Blur Techniques
Encord Computer Vision Glossary
Blur techniques
Blurring in computer vision refers to the process of reducing the clarity or sharpness of an image or video. This is usually achieved through the use of a blur kernel, which is a small matrix of numbers that is applied to each pixel in the image. The kernel determines how much the pixel values will be averaged with those of its neighboring pixels, resulting in a blur effect.
Why is blurring used in computer vision datasets?
There are several reasons why blurring may be used in computer vision. One reason is to reduce noise or unwanted details in an image. For example, if an image has been captured under low lighting conditions, it may contain a lot of noise that can distract from the main subject. By blurring the image, the noise can be reduced and the main subject can be more easily discerned.
Another reason for blurring is to reduce the amount of data in an image or video. By blurring an image, the number of pixels and their corresponding values are reduced, resulting in a smaller file size. This can be useful when working with large images or videos that need to be processed quickly or transmitted over a limited bandwidth.
Additionally, blurring can be utilized to give an image or video a sense of depth or movement. For instance, nearby items to the camera may appear sharper, while farther distant objects may appear blurrier. The spectator may get a sense of distance and perspective from this. By applying the blur kernel to a moving object, blurring can also be utilized to provide the illusion that it is moving faster or slower than it actually is.
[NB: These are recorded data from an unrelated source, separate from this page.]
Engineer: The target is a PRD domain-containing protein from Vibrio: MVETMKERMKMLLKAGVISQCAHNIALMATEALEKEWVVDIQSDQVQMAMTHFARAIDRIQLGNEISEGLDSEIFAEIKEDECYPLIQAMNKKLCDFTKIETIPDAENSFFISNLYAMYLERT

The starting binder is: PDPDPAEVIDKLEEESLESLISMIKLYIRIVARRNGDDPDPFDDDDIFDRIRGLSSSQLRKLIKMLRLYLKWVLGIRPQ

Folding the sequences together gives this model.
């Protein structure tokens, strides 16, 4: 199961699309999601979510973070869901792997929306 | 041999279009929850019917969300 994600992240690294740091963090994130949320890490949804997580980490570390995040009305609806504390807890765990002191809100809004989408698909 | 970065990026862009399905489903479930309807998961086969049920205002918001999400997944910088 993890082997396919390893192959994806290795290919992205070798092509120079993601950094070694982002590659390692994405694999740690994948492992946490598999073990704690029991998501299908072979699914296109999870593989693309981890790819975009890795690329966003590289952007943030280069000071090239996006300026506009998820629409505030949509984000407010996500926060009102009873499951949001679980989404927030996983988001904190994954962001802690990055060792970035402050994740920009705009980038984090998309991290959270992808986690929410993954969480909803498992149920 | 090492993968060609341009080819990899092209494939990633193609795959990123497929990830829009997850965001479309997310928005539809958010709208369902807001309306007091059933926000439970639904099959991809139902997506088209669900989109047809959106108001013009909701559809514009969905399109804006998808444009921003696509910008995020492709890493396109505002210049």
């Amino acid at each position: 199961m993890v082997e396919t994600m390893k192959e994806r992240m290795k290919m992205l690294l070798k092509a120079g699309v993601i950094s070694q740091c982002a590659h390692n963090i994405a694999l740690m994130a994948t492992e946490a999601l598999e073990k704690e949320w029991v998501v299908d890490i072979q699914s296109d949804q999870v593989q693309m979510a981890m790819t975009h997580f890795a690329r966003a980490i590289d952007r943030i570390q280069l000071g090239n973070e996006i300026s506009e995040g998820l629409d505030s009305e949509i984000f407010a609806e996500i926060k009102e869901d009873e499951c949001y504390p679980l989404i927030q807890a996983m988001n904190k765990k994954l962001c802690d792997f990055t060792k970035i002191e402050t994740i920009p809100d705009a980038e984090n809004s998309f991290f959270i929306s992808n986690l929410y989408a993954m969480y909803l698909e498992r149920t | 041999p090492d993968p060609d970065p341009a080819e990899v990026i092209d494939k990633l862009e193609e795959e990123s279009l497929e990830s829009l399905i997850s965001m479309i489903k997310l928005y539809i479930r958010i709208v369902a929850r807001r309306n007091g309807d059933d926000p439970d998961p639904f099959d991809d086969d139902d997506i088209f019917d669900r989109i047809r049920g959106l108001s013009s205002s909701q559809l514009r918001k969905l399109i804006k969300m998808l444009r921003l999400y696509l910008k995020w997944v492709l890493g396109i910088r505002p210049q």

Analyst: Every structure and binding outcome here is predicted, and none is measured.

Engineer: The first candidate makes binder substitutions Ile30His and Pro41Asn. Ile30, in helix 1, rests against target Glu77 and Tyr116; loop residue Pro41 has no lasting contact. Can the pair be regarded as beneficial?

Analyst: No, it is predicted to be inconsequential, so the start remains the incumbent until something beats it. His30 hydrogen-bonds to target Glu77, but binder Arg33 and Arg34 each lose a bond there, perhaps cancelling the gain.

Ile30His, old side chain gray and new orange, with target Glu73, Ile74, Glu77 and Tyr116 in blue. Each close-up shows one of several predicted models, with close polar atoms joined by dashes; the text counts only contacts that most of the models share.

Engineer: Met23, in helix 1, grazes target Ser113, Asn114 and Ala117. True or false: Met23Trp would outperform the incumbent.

The Gaussian blur, the box blur, and the motion blur are just a few of the several blur kernels that can be applied in computer vision. Each of these kernels has distinctive qualities of its own and excels at particular tasks using blurring.
Finally, blurring is a standard method in computer vision that can be applied to minimize noise, reduce data, or produce the illusion of depth or movement. A blur kernel, which is applied to each pixel in the image or video, is used to achieve it. Blur kernels come in a variety of varieties, each with special qualities that can be employed.